唯一庆幸的是,世界向我开启了新的窗口,我看到了新的风景,也看到了别样的小爱。
称呼篇:
我和小爱的称呼之争,始于见面伊始。
那天,我刚刚报到,与大家不熟,小爱要求我在墙上的签到表上写下我的名字,因为大家的名字都在墙上,只是我还不能对号入座。刚刚写完就听到:
“宁宁!”
(我寒!)“你可以喊我宁子,我的朋友都这样喊我,要不,叫我小宁也行。”
“小宁子!”
(呕!)“宁子就好了,小就免了吧。”
“可是我还是觉得小宁子好听。”(噘嘴)
(无奈的看着笑倒的众同事,姐姐啊,我说话你到底有没有听到啊?)
(得意的眨眨眼睛,完全漠视我的抗议。)“来,我给你介绍,这是明明、耳朵、头儿(部门老大瞪瞪眼睛)...”
(原来每个她亲密的人,都会得到一个昵称,真不知是幸还是不幸。)
后来发现,原来我不是最惨的,比如因为名字首字母是LP而被小爱叫成“老婆”的头儿,就经常被弄得哭笑不得。
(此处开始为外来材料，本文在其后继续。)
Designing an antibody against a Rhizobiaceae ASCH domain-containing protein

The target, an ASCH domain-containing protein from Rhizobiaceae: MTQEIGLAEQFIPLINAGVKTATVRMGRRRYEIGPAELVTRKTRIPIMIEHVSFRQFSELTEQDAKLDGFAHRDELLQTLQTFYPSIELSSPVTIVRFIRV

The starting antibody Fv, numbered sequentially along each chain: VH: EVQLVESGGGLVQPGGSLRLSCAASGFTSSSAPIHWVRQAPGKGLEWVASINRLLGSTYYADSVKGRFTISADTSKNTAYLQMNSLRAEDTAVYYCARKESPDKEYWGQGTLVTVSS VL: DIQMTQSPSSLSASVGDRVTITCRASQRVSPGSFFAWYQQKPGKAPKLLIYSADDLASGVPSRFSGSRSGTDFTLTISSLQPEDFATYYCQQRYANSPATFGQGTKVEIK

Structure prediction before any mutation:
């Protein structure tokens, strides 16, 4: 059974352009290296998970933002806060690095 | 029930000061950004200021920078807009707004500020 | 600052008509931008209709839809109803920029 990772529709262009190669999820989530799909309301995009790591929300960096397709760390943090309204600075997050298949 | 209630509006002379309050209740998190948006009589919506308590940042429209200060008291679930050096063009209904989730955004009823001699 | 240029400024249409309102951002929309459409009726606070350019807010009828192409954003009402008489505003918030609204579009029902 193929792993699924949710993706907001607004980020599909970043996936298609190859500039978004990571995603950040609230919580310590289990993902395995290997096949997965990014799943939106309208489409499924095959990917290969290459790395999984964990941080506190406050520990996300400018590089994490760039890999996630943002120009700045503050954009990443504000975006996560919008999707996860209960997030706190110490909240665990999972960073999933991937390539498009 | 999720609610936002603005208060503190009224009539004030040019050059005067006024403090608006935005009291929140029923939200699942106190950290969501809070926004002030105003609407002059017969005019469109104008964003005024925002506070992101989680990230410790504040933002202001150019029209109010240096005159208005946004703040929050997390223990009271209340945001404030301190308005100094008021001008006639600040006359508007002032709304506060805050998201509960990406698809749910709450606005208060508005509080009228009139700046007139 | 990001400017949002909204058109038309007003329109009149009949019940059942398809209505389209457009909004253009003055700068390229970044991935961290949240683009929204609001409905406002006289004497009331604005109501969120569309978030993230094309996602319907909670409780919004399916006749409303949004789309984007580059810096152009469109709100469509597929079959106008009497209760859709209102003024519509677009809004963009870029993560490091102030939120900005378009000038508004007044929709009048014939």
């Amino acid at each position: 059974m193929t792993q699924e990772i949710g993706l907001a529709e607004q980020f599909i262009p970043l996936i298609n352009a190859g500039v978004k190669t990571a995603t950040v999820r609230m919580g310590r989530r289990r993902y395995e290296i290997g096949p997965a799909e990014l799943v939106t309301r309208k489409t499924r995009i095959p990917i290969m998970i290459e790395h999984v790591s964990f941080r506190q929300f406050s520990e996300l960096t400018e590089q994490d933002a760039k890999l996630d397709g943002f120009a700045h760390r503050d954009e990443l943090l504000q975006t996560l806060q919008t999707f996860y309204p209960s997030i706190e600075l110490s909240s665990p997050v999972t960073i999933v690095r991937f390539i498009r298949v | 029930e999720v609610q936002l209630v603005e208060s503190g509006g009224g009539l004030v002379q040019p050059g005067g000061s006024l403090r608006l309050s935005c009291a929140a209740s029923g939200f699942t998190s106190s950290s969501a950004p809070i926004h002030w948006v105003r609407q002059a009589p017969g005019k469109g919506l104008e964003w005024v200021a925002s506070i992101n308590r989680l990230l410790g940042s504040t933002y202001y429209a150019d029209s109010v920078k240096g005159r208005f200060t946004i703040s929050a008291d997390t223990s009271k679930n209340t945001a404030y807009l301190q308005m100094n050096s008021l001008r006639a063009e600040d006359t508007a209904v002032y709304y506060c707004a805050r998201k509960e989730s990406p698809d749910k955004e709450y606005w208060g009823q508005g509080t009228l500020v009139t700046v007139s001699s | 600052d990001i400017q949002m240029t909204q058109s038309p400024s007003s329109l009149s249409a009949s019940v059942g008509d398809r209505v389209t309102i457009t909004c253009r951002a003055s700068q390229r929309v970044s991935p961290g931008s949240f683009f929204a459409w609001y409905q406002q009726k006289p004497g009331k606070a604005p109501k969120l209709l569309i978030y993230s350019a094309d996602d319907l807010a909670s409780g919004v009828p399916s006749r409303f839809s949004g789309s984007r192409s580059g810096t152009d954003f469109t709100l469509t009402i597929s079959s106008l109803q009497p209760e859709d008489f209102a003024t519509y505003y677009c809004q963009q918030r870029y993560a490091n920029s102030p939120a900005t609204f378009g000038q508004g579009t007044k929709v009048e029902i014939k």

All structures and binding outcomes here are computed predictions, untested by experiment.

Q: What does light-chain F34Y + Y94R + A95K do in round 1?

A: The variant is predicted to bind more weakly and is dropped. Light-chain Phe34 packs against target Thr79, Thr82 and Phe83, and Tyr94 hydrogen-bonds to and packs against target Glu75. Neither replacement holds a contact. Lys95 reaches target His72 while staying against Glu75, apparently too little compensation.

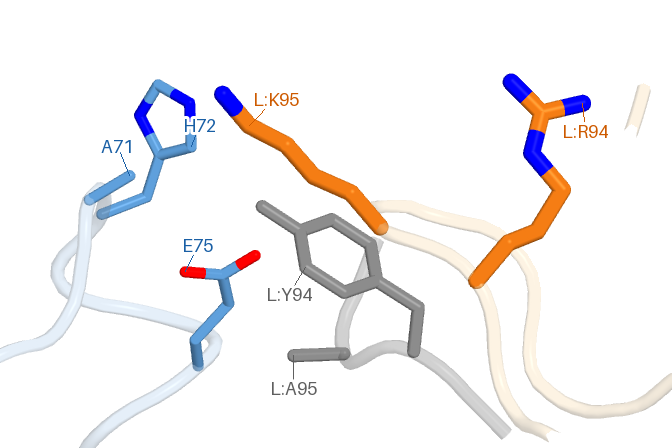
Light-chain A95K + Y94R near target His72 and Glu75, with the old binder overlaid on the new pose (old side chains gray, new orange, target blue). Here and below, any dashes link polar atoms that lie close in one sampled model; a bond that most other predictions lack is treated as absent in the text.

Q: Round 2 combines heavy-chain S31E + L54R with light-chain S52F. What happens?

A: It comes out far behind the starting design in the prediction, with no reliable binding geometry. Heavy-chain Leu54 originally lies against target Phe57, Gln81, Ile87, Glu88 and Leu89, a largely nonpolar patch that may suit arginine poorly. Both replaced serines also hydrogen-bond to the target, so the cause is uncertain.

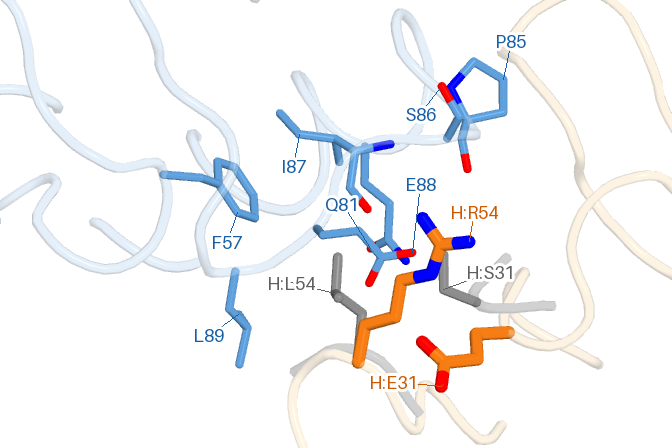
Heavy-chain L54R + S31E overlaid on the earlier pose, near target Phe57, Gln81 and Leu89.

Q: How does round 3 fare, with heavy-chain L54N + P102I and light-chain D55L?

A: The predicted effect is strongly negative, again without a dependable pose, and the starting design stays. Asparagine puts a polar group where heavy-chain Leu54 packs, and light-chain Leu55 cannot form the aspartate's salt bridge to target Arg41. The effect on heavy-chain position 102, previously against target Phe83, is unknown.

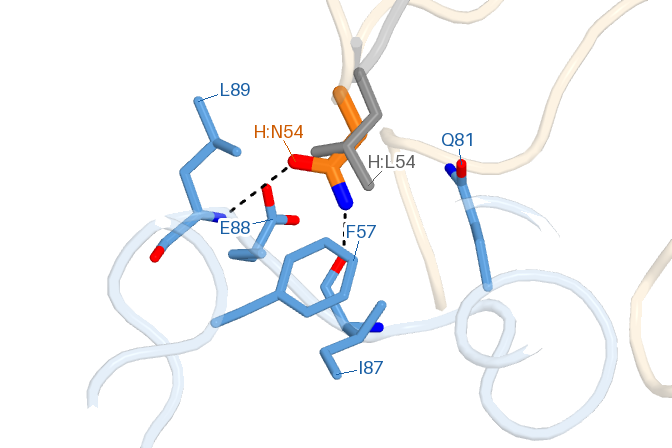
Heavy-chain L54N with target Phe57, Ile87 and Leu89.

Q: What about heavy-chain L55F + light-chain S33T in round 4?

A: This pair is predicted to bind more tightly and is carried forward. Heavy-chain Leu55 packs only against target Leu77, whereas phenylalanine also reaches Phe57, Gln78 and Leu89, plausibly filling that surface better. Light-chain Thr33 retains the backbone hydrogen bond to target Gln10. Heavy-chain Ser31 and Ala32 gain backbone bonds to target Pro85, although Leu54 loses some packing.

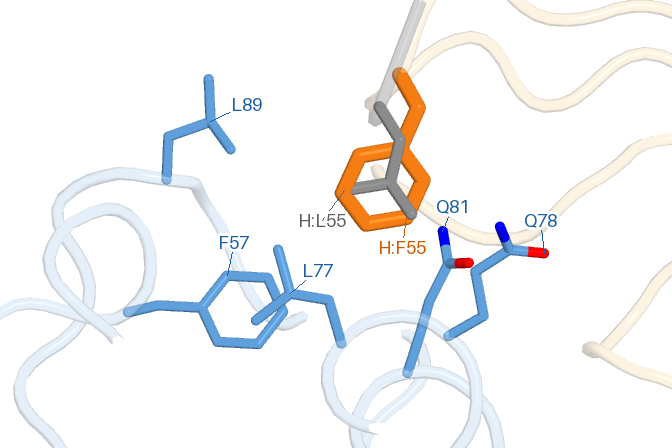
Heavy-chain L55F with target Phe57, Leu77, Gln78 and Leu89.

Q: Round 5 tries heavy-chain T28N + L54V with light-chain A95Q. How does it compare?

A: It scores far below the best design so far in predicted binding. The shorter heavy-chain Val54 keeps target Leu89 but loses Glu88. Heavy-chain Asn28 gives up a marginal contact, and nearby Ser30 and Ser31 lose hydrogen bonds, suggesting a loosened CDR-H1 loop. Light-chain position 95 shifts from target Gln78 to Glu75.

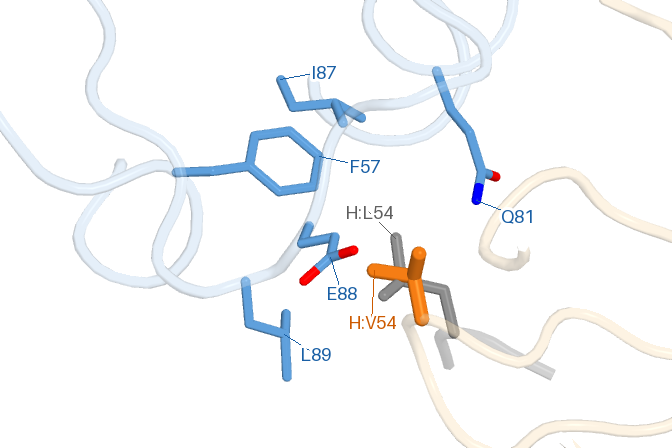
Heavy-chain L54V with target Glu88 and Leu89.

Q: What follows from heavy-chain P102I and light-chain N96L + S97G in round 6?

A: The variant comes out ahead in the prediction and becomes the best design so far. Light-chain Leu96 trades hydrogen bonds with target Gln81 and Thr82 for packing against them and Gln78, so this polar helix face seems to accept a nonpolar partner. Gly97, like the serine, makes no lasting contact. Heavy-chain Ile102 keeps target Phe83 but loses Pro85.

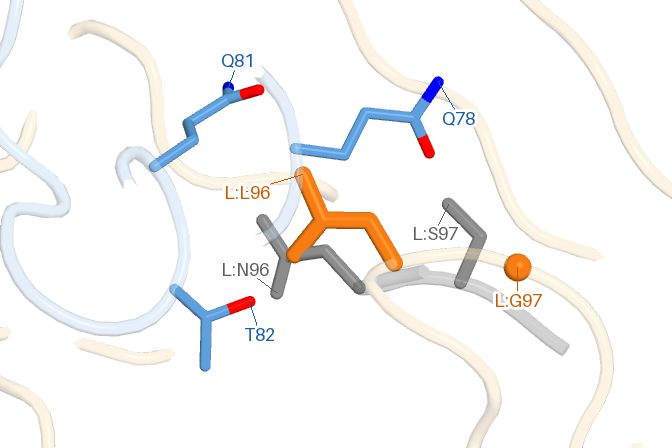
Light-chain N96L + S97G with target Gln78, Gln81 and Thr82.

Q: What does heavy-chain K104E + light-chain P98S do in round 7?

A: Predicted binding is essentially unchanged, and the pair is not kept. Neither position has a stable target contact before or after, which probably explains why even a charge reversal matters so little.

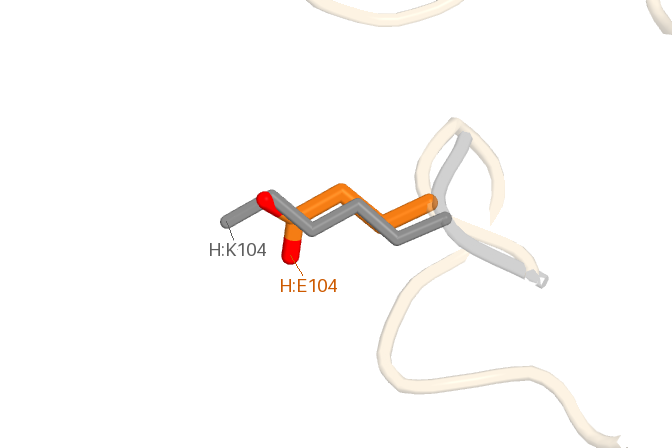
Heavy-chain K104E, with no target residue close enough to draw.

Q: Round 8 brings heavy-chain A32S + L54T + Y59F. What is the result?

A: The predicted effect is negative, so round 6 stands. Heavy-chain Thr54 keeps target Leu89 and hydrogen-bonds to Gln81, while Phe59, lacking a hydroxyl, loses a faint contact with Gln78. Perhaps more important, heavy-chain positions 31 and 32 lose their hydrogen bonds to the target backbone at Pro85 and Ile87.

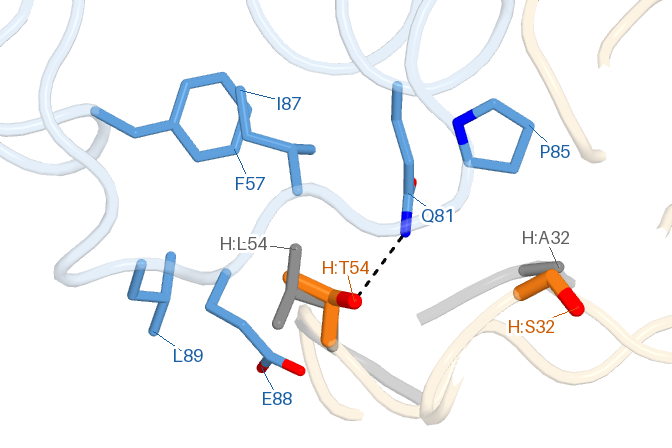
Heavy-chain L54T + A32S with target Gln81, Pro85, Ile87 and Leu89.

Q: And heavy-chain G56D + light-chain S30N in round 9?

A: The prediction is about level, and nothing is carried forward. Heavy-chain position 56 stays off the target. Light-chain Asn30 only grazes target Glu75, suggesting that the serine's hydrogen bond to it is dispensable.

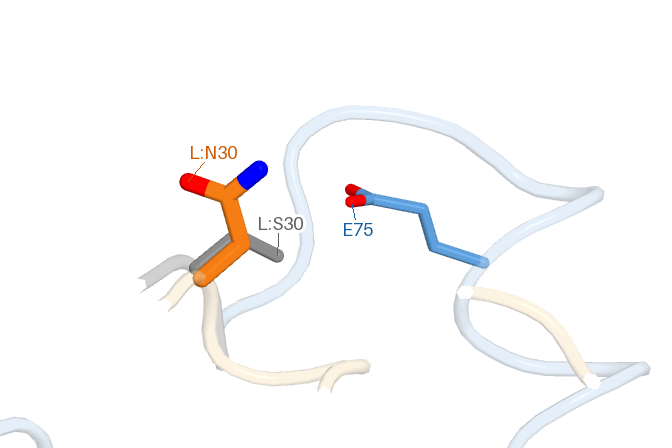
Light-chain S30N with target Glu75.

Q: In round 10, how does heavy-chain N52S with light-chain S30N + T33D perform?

如果只是小宁子,我也可以忍受,可是,后来,我发现她很喜欢创造,尤其是她这个急性子被我这个慢性子逼得抓狂的时候。
“喂!尺子!”
(不是在叫我。也不该有人叫这样的名字。)
“帅哥!请把尺子递给我一下。”
(还在反应中,抬头看看是不是叫我。)
“宁宁!尺子!”
“噢。”(原来你是在和我要尺子啊。)
“小宁子!听到没有?!”
“拜托,不要把话省略到人听不懂的程度行不行?”(我找,我找,我再找。哈,看到了。)
“宁子哥~哥~,劳驾您老人家快点儿行不?”
(咚,尺子飞到她桌上。呕,我趴到桌下狂吐...)
曾经有一阶段,她一时兴起跟我学日语。每天“宁桑”的喊。可是,好景不长。超没语言天分的她学来学去也只学会了“对不起”“等一下”两句,能听懂我说的“几点了”“谢谢”“晚安”三句。她没耐性半途而废,连累得对我的称呼也从“宁先生”掉回了“小宁子”。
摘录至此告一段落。